RELATED: Seattle businesses say “We’re being taxed to death”
“The answer to our homelessness crisis is not as simple as being austere and shuffling existing budget priorities,” said Councilmember Lorena González. “There is no question that additional resources are needed to fund housing and services that are working. This new revenue is targeted towards building deeply affordable housing and funding services that allow a person to become healthy, stable and independent.”
The council’s progressive business tax legislation exempts non-profits and aims to avoid taxing small and medium businesses. The legislation will be introduced on April 23, then go through council committees. It could be voted on as early as May 14. Along with the legislation, the council will submit a resolution that guides spending for the tax.
“Seattle’s small businesses, about 97 percent of all businesses in the city, will not be taxed by this proposal,” said Seattle Councilmember Mike O’Brien. “Just the opposite, this proposal does much of what many small businesses want to see in responding to the crisis – create more safe and appropriate places for people to go.”
O’Brien argues that the progressive tax will “jumpstart” the region’s approach to solving the homeless crisis, which the city has failed to keep pace with.
Seattle’s progressive business tax
If passed the head tax could be implemented as soon as 2019. The proposal is really two separate taxes, implemented one after the other. The council proposes to shift to a payroll tax on Jan. 1, 2021 after three years of collecting the head tax. The payroll tax was preferred by business representatives at an April 18 council committee meeting.
- About 500 businesses will be subject to the tax, which is about 3 percent of the city’s companies. It will apply to companies making more than $20 million annually in gross receipts.
- Businesses will be taxed $0.26042 per hour, per employee working in Seattle, or $500 per employee / year.
- When the city shifts to a payroll tax in 2021, it will charge 0.7 percent of all payroll related to work performed in Seattle by those same large companies. The proposal argues that this will tax higher salaries more than smaller ones.
- Both taxes are aimed to raise $75 million annually.
What will it fund?
According to the city council, 29,000 households in Seattle earn less than 50 percent of the area’s median income and are paying more than 50 percent of their income on rent. The area needs more than 140,000 affordable units, with only about 15,000 offered or are currently being built.

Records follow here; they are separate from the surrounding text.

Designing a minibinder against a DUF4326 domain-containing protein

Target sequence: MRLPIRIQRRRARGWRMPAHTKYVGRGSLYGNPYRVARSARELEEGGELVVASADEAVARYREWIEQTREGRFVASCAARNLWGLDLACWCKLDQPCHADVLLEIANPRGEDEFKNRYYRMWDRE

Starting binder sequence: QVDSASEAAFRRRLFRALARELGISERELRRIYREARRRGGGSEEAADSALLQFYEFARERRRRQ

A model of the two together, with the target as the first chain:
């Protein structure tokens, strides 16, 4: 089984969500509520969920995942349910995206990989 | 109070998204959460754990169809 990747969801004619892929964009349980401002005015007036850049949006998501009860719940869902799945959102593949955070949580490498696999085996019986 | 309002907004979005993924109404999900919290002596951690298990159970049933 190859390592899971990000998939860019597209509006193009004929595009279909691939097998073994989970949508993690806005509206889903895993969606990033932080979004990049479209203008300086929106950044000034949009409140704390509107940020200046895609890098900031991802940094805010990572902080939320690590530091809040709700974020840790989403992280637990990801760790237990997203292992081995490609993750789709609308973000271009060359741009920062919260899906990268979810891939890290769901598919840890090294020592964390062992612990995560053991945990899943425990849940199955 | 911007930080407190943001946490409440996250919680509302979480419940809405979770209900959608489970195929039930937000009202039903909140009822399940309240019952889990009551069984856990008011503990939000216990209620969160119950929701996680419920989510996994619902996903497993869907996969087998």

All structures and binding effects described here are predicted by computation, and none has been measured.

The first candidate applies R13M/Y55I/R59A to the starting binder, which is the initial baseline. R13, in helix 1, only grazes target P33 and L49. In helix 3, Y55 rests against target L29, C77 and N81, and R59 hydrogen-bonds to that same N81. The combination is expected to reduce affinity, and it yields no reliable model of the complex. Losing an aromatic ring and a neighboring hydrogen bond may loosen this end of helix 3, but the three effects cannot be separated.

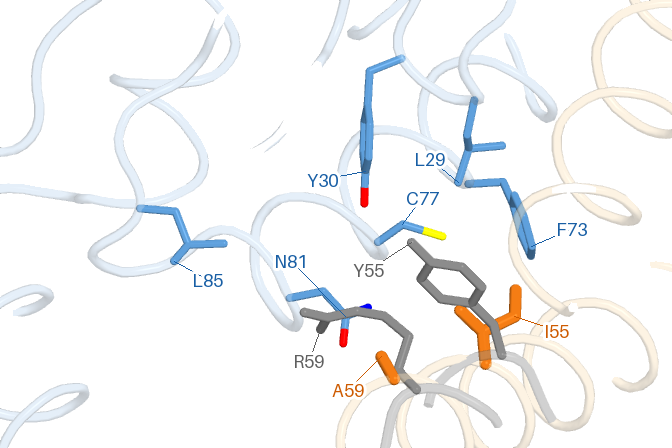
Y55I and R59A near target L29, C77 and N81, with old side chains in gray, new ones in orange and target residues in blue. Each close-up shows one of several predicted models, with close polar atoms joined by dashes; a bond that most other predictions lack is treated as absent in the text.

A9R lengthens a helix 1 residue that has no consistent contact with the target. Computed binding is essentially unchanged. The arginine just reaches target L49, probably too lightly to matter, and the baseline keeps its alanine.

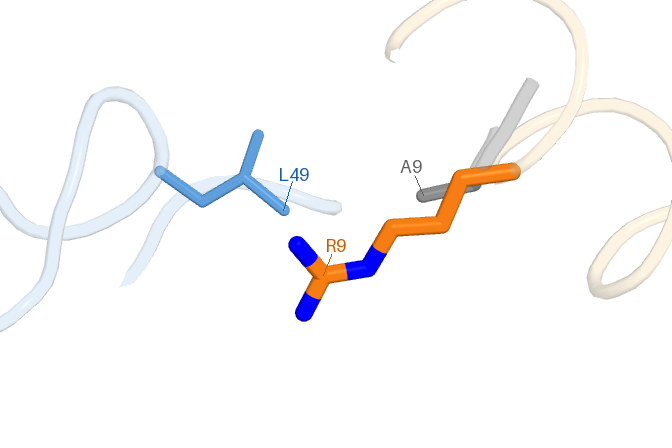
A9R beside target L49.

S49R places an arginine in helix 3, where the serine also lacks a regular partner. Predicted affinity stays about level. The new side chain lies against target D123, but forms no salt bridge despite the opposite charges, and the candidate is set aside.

RELATED: State senator wants to stop Seattle’s head tax
“In 2017, our city-funded programs exited 3,400 people from homelessness into permanent housing,” González said. “Yet, we continue to see people living and sleeping in public spaces. The causes for homelessness are varied but the result is the same: unsheltered people are unable to find their way into affordable housing because it does not exist at the needed scale.”
Of the $75 million in annual revenue from the progressive business tax:
- 75 percent (about $57 million) will fund the construction of 1,780 “deeply affordable housing units” over the next five years.
- Affordable housing will be targeted at residents earning 30 percent of the area’s median income.
- 20 percent will fund emergency shelter and other services such as building tiny homes, expanding hygiene services, expanding criminal justice diversion programs, services for people living in cars, and adding 362 shelter beds.